__PROBLEM__
List, from the lines below, each one with "normally" in it.

Data records:
((
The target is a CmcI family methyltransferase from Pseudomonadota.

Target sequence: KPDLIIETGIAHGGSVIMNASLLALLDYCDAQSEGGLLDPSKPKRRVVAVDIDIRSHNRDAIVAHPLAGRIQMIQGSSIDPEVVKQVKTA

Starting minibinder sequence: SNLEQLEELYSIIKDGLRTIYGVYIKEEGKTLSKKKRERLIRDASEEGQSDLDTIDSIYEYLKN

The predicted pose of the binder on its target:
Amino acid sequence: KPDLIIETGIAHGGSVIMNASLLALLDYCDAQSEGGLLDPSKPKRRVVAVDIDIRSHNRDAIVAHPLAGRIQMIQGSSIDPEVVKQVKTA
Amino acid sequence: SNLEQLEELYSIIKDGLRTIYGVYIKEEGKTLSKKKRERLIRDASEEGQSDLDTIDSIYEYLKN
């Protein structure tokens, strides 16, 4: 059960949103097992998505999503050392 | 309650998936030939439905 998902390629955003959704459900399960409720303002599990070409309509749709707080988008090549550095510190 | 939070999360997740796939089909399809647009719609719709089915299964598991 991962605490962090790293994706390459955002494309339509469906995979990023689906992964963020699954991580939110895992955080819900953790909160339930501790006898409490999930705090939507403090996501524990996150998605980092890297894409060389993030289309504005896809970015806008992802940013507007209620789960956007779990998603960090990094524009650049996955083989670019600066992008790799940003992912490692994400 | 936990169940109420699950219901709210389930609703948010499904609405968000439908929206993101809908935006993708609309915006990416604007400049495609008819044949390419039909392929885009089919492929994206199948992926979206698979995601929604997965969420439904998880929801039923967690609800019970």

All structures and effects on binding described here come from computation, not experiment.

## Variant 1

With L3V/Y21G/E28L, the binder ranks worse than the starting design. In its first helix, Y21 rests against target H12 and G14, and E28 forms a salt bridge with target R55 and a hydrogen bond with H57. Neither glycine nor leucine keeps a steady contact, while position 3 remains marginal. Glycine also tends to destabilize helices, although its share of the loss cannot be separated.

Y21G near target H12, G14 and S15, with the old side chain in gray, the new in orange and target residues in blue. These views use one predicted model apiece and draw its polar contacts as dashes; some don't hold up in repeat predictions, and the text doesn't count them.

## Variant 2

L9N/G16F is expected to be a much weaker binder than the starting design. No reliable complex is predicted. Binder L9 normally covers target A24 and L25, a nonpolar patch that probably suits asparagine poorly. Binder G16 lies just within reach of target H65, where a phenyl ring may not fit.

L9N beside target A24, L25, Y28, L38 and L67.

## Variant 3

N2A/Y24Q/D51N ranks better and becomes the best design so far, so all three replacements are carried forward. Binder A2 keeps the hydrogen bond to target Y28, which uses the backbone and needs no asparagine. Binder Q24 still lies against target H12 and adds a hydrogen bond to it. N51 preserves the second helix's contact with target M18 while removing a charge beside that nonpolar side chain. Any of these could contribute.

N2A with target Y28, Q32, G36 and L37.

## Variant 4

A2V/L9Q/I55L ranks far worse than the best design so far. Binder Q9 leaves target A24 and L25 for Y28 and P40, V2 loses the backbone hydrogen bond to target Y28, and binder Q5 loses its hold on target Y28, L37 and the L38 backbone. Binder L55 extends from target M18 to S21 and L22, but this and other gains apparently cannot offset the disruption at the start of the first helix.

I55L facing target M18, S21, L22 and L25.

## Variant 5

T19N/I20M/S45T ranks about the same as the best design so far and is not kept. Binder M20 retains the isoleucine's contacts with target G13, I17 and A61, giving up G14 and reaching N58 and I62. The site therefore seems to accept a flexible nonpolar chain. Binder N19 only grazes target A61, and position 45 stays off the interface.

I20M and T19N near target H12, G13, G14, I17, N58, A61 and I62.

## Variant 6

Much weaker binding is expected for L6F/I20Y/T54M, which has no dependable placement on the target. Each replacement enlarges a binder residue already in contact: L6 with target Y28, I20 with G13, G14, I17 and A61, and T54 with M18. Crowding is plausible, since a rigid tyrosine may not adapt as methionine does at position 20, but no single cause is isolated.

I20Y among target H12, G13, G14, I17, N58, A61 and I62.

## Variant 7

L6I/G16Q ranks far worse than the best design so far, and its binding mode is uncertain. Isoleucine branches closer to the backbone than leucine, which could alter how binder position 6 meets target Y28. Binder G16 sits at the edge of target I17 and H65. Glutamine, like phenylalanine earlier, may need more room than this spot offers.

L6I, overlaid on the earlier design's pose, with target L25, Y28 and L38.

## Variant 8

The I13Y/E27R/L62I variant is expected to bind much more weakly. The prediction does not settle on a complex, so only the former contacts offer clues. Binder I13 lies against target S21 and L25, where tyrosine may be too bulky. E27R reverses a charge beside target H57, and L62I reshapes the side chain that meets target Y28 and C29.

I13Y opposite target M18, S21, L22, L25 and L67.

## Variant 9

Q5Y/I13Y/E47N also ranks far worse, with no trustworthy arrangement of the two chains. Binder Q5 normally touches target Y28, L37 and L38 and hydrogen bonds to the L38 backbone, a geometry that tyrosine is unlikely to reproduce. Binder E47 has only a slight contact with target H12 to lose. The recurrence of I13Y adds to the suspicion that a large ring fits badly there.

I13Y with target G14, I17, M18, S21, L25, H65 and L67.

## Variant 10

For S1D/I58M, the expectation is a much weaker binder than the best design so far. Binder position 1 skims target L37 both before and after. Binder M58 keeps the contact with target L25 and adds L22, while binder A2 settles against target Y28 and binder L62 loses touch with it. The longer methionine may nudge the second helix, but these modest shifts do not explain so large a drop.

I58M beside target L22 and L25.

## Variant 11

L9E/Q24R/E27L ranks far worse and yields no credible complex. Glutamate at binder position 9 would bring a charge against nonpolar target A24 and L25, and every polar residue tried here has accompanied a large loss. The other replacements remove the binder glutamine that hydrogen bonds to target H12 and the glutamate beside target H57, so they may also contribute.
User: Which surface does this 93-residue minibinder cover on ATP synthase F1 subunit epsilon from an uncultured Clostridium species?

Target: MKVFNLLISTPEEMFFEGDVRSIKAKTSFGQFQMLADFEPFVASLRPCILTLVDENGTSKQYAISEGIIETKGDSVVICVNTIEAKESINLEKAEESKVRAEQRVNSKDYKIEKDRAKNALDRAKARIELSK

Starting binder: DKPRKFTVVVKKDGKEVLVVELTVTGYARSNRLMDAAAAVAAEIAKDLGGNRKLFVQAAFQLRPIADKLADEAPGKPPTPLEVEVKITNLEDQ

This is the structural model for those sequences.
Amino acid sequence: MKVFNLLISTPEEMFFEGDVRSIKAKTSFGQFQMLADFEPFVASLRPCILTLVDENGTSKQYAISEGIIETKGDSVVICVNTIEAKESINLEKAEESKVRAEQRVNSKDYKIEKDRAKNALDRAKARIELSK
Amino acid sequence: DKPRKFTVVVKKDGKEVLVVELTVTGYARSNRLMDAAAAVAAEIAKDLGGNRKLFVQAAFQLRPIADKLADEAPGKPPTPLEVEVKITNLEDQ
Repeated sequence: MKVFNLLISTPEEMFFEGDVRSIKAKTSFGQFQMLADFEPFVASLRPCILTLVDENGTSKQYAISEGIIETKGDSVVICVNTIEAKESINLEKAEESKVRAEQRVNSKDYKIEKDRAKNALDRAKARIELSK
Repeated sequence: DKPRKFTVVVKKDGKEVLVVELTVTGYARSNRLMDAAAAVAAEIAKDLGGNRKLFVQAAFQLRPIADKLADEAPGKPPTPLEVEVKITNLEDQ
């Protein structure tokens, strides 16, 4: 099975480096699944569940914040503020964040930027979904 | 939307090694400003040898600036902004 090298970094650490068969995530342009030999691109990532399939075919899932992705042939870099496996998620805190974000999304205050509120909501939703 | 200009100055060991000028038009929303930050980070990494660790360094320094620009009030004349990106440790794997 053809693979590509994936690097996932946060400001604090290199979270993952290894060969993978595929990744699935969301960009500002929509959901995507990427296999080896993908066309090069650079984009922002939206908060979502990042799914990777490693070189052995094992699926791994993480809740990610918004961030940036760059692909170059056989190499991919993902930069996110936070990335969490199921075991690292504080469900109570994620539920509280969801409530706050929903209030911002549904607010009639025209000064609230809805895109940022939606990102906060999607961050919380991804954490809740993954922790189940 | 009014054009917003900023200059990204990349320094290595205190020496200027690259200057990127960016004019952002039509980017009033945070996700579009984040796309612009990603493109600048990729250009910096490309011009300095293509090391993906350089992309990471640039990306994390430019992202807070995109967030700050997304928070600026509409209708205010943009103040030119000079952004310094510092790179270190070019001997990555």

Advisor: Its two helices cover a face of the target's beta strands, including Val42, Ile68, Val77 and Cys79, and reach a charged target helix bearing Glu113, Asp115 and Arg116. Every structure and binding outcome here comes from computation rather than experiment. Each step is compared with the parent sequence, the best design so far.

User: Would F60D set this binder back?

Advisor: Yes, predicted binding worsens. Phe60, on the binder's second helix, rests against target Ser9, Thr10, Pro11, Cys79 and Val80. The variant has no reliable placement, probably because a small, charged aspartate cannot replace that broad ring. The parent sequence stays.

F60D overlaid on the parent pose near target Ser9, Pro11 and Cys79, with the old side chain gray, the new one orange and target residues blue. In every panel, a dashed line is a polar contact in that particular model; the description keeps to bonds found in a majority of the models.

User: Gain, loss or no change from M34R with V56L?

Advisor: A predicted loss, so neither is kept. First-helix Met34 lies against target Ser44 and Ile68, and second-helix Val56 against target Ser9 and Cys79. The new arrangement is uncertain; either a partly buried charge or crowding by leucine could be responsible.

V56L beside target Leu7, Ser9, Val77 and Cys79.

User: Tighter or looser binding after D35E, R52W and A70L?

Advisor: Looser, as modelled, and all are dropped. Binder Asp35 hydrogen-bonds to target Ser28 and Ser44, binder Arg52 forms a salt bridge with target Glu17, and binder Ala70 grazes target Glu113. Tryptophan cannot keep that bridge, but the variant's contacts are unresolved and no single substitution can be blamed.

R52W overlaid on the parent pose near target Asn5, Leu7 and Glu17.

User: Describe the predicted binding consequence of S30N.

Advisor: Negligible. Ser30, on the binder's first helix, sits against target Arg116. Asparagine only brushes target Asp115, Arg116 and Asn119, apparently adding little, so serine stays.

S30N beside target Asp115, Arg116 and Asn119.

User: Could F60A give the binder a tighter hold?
))
__RESULT__
L9N/G16F is expected to be a much weaker binder than the starting design. No reliable complex is predicted. Binder L9 normally covers target A24 and L25, a nonpolar patch that probably suits asparagine poorly. Binder G16 lies just within reach of target H65, where a phenyl ring may not fit.
Q5Y/I13Y/E47N also ranks far worse, with no trustworthy arrangement of the two chains. Binder Q5 normally touches target Y28, L37 and L38 and hydrogen bonds to the L38 backbone, a geometry that tyrosine is unlikely to reproduce. Binder E47 has only a slight contact with target H12 to lose. The recurrence of I13Y adds to the suspicion that a large ring fits badly there.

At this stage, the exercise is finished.